Figure 3: Back in Time shows the snapshots on the left and content on the right.

Unlike Déjà Dup, Back in Time uses Cron, runs jobs automatically with Anacron, and offers profiles. After starting, users automatically end up in the default Main profile in the Settings dialog, where they can access details about the backup process in the tabs. To add other profiles, click on the Settings icon in the toolbar.

Back in Time offers traditional fare in terms of backup targets: You can store files locally or via SSH, with an option to encrypt the payload in both cases. If you want to use Samba, you will have to use a workaround: Samba shares can be mounted on the computer with the backup software with cifs-utils and /etc/fstab.

The handling of automatic backup is significantly more flexible (Figure 4), ranging from Every 5 minutes to Every Month. Notebook owners are likely to be interested by the Daily (anacron) option, and the developers have even thought about external hard drive users with the When the drive get connected (udev) [sic] backup option. It is also possible to back up At every boot/reboot or to stop the service with Disabled. The inclusion and exclusion of files works as before, except that you can use regular expressions for excluding folders and files.

Figure 4: Back in Time has numerous backup intervals. It also responds if a user plugs in a USB flash drive.

Space management supports granular options. Back in Time deletes backups that are more than 10 years old by default, or if the remaining storage space drops below 1GB or the free inodes fall to less than two percent. Anyone who doesn't want to just get rid of old backups can click the Smart remove checkbox and choose how the software should thin out its snapshots.

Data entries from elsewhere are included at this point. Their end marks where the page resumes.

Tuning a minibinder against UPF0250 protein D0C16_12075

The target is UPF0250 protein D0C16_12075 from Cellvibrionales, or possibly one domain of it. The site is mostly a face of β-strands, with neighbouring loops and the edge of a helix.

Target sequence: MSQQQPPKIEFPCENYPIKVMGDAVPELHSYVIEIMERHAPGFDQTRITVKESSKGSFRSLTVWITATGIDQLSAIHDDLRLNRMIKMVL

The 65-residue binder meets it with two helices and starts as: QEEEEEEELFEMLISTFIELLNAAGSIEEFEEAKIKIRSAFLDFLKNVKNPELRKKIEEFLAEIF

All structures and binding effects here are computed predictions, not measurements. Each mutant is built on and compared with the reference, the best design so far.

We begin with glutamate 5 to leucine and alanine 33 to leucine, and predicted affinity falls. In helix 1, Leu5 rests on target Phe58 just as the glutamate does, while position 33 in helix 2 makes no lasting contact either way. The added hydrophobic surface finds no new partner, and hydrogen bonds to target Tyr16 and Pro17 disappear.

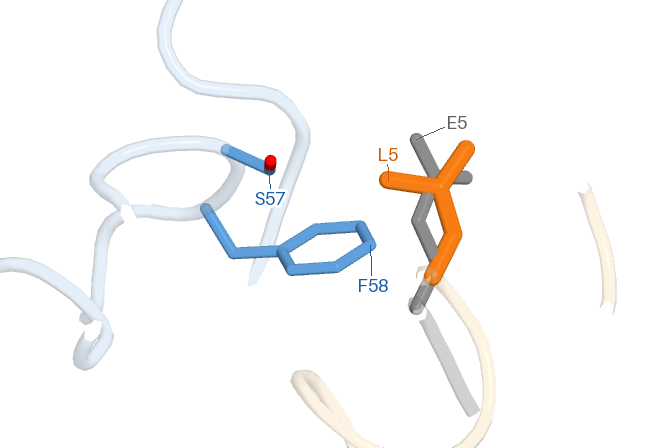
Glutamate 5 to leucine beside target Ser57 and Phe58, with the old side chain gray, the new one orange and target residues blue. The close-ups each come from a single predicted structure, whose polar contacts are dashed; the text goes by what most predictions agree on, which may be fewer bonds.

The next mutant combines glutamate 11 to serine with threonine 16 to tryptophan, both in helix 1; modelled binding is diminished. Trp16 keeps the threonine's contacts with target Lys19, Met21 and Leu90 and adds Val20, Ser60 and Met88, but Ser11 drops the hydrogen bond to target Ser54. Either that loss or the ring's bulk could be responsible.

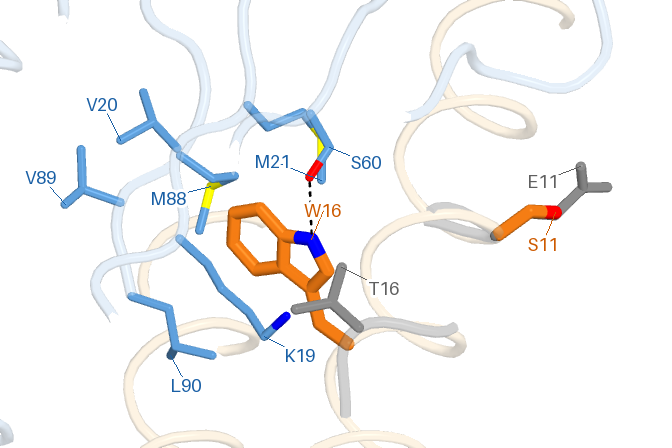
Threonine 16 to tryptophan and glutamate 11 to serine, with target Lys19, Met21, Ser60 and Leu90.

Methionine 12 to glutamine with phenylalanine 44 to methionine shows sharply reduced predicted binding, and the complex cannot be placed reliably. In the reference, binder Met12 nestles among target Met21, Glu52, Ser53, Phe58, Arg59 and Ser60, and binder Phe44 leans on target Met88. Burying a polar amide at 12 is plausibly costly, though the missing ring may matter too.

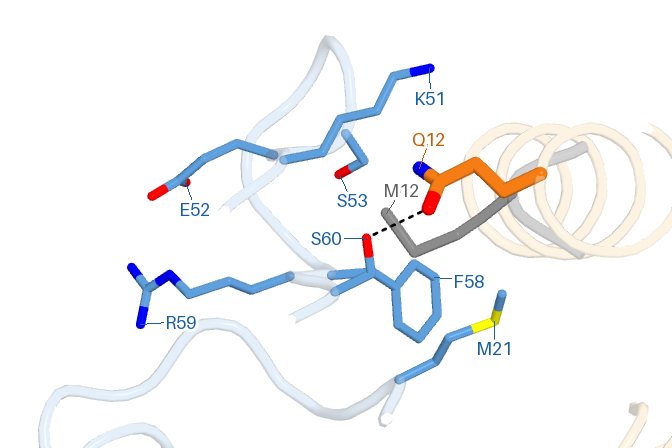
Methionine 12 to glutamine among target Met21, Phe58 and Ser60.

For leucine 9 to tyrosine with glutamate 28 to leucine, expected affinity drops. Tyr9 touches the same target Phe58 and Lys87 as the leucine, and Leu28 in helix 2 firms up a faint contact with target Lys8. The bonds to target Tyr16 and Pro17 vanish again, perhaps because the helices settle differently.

Even more choices are available in the Options and Expert Options tabs. For example, one option checks for changes and doesn't generate any new backups if none are found, and you can check for changes using checksums. Back in Time logs All by default, but the software still carries on with its work if it finds errors in the snapshots. Notifications are enabled and experts can also set the priority for a Cron job, throttle the Rsync bandwidth if desired, or preserve ACLs and extended attributes.

Assessment. Rsync, cp, and diff carry out the work in the background. Because Back in Time uses Rsync, local and remote filesystems need to support hard links for unchanged files. Initially, Back in Time excludes files with a prefixed period (dot files) from the backup. Compression is also missing, which is a real pain for large data sets.

On the other hand, Back in Time is much more flexible than Déjà Dup in some respects, especially concerning backup intervals and snapshot management. The restore function works well: You can just select a file, right-click, and then choose Snapshots. The previous revisions to the file now appear with the capture date and time. Right-clicking again on the selected candidates lets you Diff the contents of the file with another or restore it.